Working Papers
Working Papers
Mineral Export Restrictions and Industrial Upgrading
Abstract: This paper examines mineral export restrictions as an industrial policy tool to promote downstream industrial upgrading. The imposition of such restrictions leads to a sharp and persistent decline in exports of targeted minerals. While downstream exports rise in both value and quantity, these gains dissipate rapidly along the value chain and are largely confined to basic metal products, the immediate downstream sector. There is no significant export-stimulating effect for technologically complex goods or for products that rely on extensive complementary inputs. Moreover, countries tend to deepen specialization in downstream products in which they already hold a comparative advantage, rather than diversifying into new product lines. Overall, while mineral export restrictions can generate sector-specific downstream gains, they are insufficient to induce the broader industrial upgrading that many developing country governments envision.

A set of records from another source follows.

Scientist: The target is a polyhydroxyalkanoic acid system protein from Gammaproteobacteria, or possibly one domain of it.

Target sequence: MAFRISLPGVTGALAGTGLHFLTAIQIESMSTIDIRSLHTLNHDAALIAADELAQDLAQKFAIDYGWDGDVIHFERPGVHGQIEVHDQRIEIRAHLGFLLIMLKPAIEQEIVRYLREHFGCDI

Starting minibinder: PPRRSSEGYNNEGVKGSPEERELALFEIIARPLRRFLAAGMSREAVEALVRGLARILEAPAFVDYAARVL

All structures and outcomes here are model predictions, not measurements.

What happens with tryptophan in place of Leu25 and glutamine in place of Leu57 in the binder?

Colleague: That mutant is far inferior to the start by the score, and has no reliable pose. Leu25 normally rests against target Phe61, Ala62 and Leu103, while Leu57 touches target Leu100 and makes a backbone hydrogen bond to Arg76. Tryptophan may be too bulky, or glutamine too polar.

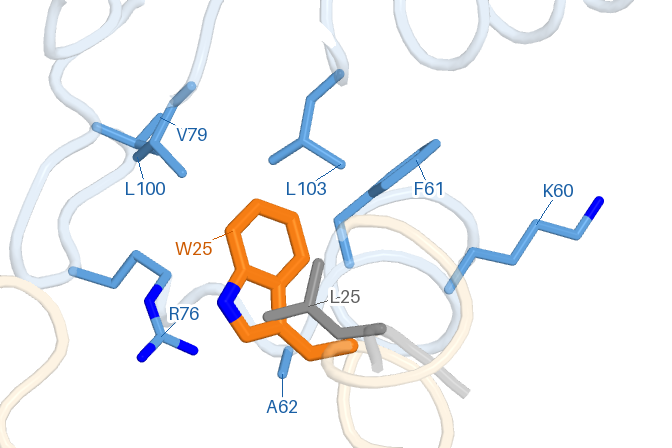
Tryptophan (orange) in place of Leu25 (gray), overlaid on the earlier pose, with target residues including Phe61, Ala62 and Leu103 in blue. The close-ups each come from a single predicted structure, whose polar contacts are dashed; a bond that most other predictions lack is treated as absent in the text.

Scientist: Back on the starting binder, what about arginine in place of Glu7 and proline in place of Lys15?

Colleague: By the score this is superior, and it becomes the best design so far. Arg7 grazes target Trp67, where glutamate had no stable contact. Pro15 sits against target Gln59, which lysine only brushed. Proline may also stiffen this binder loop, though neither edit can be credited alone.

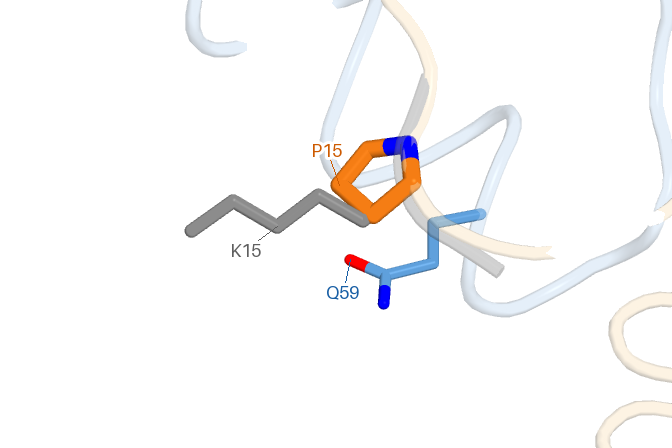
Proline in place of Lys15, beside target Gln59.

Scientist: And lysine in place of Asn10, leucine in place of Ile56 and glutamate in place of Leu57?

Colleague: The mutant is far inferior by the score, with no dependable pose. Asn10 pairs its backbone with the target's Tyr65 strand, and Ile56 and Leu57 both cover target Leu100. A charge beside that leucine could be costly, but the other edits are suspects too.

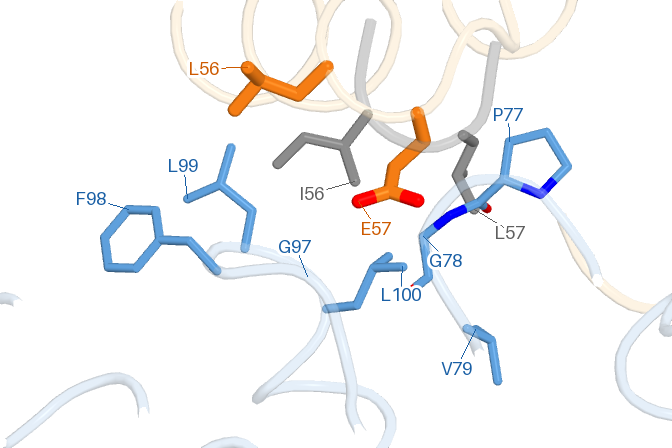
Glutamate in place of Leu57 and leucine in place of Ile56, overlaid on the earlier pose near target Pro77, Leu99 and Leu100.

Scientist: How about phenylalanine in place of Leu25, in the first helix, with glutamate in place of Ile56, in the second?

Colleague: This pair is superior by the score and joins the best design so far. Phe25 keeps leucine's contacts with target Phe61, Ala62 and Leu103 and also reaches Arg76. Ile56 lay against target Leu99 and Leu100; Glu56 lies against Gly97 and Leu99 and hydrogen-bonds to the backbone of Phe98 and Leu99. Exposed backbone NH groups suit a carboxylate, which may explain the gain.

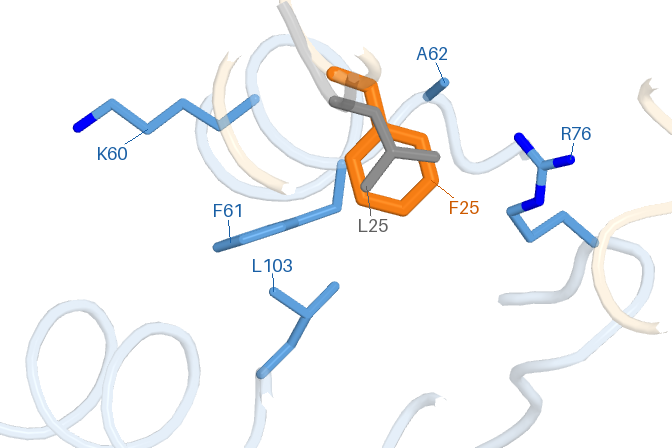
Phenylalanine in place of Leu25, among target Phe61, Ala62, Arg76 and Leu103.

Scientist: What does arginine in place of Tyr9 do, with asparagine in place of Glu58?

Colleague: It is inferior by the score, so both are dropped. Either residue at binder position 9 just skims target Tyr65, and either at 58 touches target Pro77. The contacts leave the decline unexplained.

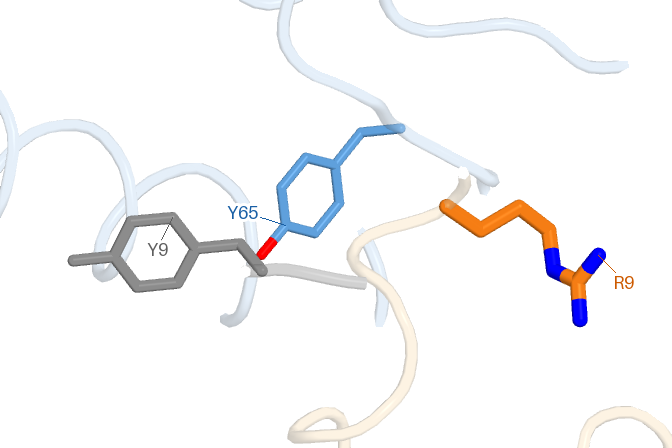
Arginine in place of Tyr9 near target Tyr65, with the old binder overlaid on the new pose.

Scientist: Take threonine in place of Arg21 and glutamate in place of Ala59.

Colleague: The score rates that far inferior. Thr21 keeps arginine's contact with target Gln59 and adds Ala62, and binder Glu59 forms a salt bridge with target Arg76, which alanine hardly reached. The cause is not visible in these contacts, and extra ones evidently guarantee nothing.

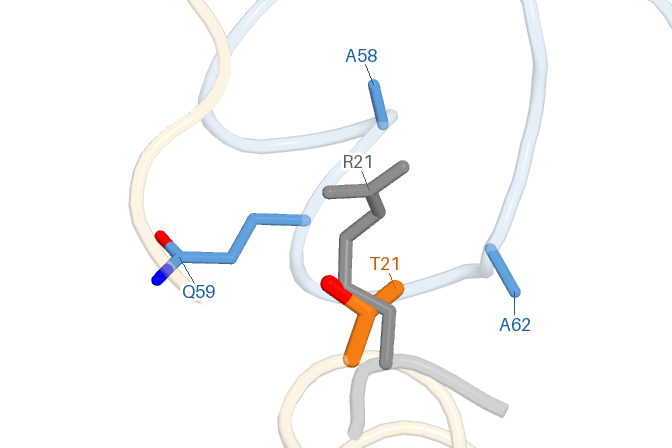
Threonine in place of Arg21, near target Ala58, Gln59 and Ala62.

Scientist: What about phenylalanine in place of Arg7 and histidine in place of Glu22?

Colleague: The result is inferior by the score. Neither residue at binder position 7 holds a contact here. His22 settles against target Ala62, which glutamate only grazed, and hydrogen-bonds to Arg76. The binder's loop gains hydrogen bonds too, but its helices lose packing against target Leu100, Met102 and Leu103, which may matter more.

Presentations: CSAE Research Workshop (Oxford), Junior Research Day 2025 Spring (QMUL), 15th International Conference on Economics of Global Interactions (Bari), ETSG 2025 Conference (Milan), 8th UKTPO Annual Conference (London), ASSA 2026 Annual Meeting (Philadelphia), 18th FIW Research Conference* (Vienna), Junior Applied Economics Seminar* (LSE), CSAE 2026 Annual Conference* (Oxford).

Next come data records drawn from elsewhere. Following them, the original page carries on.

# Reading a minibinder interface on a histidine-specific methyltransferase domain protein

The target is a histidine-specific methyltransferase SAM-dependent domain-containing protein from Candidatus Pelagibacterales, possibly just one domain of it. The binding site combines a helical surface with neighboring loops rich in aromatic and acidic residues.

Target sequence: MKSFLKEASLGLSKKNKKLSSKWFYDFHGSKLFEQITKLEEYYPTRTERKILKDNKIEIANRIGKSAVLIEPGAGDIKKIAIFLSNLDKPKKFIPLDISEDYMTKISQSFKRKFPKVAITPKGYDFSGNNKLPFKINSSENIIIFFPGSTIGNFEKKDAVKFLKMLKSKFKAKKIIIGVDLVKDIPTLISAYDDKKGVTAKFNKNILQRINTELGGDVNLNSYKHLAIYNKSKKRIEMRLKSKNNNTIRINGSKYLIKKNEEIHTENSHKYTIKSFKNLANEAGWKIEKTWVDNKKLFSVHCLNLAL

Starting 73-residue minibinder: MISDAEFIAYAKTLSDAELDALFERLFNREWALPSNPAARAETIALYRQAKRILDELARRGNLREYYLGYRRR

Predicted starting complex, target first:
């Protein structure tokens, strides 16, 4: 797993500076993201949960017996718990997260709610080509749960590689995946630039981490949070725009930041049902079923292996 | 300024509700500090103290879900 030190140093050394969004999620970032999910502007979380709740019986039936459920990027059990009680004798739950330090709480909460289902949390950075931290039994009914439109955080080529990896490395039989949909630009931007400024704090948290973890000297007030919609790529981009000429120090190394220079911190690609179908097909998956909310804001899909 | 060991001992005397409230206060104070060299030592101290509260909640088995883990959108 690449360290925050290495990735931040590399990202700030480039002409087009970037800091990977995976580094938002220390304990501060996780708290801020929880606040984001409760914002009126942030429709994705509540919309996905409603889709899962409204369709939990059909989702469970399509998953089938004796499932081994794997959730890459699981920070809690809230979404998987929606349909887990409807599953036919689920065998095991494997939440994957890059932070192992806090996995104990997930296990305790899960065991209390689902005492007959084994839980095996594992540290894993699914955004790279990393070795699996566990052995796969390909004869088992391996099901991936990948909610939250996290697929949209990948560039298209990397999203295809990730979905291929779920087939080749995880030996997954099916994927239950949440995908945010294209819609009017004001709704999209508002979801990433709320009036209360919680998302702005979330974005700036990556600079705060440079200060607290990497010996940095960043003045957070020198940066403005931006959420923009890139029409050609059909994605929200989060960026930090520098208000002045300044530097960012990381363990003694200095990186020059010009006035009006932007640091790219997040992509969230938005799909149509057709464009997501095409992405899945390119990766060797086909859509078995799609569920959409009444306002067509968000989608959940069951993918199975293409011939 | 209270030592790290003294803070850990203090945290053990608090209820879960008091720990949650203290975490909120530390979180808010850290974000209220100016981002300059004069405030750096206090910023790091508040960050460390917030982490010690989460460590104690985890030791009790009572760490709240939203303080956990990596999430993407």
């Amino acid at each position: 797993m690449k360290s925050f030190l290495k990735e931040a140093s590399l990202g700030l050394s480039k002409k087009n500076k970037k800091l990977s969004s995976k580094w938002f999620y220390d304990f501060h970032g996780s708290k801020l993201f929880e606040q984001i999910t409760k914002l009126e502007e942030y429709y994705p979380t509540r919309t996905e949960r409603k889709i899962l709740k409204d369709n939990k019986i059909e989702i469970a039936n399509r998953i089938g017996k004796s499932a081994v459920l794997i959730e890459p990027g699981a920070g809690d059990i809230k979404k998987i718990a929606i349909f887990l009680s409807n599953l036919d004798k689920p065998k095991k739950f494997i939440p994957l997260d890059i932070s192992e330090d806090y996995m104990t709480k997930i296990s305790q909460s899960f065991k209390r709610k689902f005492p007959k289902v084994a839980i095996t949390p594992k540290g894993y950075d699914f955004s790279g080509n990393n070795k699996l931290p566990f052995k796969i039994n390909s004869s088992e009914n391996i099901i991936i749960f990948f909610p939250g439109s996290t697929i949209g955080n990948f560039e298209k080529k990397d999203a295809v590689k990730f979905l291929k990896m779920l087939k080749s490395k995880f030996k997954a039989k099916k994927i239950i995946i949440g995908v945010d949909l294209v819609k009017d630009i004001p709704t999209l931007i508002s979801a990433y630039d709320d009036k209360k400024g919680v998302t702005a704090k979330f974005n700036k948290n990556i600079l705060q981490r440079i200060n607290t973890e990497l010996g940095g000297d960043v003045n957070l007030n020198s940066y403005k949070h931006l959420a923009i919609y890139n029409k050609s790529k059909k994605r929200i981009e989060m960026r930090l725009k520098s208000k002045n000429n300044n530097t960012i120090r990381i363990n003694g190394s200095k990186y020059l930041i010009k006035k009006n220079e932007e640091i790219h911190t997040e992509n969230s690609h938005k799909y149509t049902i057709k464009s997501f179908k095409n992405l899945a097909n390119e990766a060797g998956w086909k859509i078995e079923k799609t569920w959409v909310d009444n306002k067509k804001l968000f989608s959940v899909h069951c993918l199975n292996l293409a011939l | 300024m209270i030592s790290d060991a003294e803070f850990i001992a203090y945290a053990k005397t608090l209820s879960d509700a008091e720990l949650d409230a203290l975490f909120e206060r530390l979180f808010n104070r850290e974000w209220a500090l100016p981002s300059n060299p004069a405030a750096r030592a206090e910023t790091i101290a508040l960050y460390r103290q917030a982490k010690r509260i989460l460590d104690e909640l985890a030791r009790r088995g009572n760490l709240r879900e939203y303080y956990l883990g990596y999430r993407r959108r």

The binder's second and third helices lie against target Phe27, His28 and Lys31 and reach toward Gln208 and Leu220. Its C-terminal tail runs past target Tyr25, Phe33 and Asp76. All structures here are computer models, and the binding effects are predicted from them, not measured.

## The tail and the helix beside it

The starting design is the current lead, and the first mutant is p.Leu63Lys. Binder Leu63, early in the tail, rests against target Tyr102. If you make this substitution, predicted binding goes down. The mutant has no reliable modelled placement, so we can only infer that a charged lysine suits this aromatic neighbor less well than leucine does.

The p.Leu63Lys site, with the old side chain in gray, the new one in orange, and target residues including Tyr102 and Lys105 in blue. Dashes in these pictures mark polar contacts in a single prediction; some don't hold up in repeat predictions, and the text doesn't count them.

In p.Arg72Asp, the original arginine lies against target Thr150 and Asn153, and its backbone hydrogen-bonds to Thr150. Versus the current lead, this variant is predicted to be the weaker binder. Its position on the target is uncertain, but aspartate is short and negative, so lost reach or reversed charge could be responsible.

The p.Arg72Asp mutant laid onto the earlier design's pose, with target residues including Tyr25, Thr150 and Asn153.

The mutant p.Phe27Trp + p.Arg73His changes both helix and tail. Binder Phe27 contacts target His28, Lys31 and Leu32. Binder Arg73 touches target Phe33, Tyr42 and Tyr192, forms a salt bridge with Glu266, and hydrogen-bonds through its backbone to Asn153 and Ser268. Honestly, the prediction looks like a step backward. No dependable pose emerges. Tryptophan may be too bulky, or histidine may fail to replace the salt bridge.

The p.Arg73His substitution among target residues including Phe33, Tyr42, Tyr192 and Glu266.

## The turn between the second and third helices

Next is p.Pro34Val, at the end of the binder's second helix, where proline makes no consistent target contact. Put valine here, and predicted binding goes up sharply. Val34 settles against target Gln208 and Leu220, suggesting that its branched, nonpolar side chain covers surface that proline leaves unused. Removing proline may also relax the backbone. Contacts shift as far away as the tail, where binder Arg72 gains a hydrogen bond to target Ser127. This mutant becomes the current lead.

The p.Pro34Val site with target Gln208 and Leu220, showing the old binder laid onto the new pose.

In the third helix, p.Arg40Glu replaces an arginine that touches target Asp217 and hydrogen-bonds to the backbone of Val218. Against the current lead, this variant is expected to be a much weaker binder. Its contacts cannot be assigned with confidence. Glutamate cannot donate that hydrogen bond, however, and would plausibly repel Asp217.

Trade, Spatial Reallocation, and Uneven Structural Change
Abstract: While trade liberalization fueled China’s spectacular economic growth, this paper argues that it simultaneously induced a relative decline in another China: regions lying outside the country's manufacturing core. Exploiting the sharp reduction in trade policy uncertainty (TPU) in U.S. markets following China's WTO accession, I find a stark spatial divergence. Benefits accrued exclusively to core counties with initial industrial capacity. In the agrarian periphery, however, greater trade exposure slowed manufacturing growth and led to uneven structural change. When the core diversified into high-complexity manufacturing industries, periphery counties failed to absorb labor released from agriculture and experienced industrial downgrading. To rationalize these patterns, I develop a general equilibrium model with heterogeneous firms, in which the shape parameter of local productivity distributions governs regional adjustment to trade shocks. Therefore, a uniform trade liberalization can generate sharply different outcomes across space, reinforcing manufacturing concentration in already industrialized regions.

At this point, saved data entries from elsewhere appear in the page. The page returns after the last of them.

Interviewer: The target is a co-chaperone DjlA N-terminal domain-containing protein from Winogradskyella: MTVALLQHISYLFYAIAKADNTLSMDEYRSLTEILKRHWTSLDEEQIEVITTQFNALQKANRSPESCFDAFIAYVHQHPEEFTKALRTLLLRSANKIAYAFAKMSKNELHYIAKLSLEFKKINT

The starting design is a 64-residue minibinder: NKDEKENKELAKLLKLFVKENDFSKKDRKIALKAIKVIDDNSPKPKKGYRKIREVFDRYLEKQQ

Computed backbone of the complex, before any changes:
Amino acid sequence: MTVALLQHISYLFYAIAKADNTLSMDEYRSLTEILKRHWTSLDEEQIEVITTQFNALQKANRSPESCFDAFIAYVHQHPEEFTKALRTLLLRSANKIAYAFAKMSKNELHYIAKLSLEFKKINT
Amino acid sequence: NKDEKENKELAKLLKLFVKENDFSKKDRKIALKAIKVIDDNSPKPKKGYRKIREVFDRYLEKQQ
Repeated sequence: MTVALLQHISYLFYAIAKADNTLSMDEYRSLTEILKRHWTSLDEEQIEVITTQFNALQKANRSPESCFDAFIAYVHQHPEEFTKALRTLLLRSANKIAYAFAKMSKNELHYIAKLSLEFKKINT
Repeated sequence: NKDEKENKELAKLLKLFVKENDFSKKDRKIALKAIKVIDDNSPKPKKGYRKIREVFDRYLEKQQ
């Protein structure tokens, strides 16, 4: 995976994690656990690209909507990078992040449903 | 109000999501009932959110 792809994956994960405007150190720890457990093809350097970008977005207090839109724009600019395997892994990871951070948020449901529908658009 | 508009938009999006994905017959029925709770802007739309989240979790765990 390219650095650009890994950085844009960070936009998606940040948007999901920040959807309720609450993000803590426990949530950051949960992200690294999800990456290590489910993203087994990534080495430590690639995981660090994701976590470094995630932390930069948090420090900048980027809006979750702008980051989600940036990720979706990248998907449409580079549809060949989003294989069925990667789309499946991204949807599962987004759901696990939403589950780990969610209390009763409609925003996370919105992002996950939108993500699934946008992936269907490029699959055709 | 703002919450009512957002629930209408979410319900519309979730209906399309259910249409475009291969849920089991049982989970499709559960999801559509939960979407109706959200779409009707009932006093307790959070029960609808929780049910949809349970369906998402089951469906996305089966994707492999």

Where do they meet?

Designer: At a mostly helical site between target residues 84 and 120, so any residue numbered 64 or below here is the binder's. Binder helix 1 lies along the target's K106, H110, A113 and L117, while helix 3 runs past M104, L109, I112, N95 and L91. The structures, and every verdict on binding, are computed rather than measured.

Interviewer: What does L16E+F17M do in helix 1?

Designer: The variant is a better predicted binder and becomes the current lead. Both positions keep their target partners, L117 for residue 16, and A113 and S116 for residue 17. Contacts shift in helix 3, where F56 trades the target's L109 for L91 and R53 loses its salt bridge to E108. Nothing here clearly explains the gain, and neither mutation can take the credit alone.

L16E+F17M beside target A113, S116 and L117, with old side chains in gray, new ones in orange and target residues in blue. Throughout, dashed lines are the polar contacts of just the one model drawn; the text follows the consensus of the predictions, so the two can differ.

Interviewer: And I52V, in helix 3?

New version coming soon...
Presentations: RES 2024 PhD Conference (Portsmouth), 18th RGS Doctoral Conference (Dortmund), The Economics and Politics of Inequality in China Conference (Manchester).
Work in Progress
Export Spillovers through Domestic Linkages (with Yang Xu)
Can Solar Unlock Firm Productivity Traps? Evidence from South Africa (with Yifan Wang and Eddy Zou)
Funding: PEDL Research Seed Grant (£5,000), PEDL Exploratory Research Grant (£14,000).
Policy Work
ASEAN Integration in a Shifting Global Landscape (with Emmanouil Kitsios)
Preparing for the IMF Working Paper series.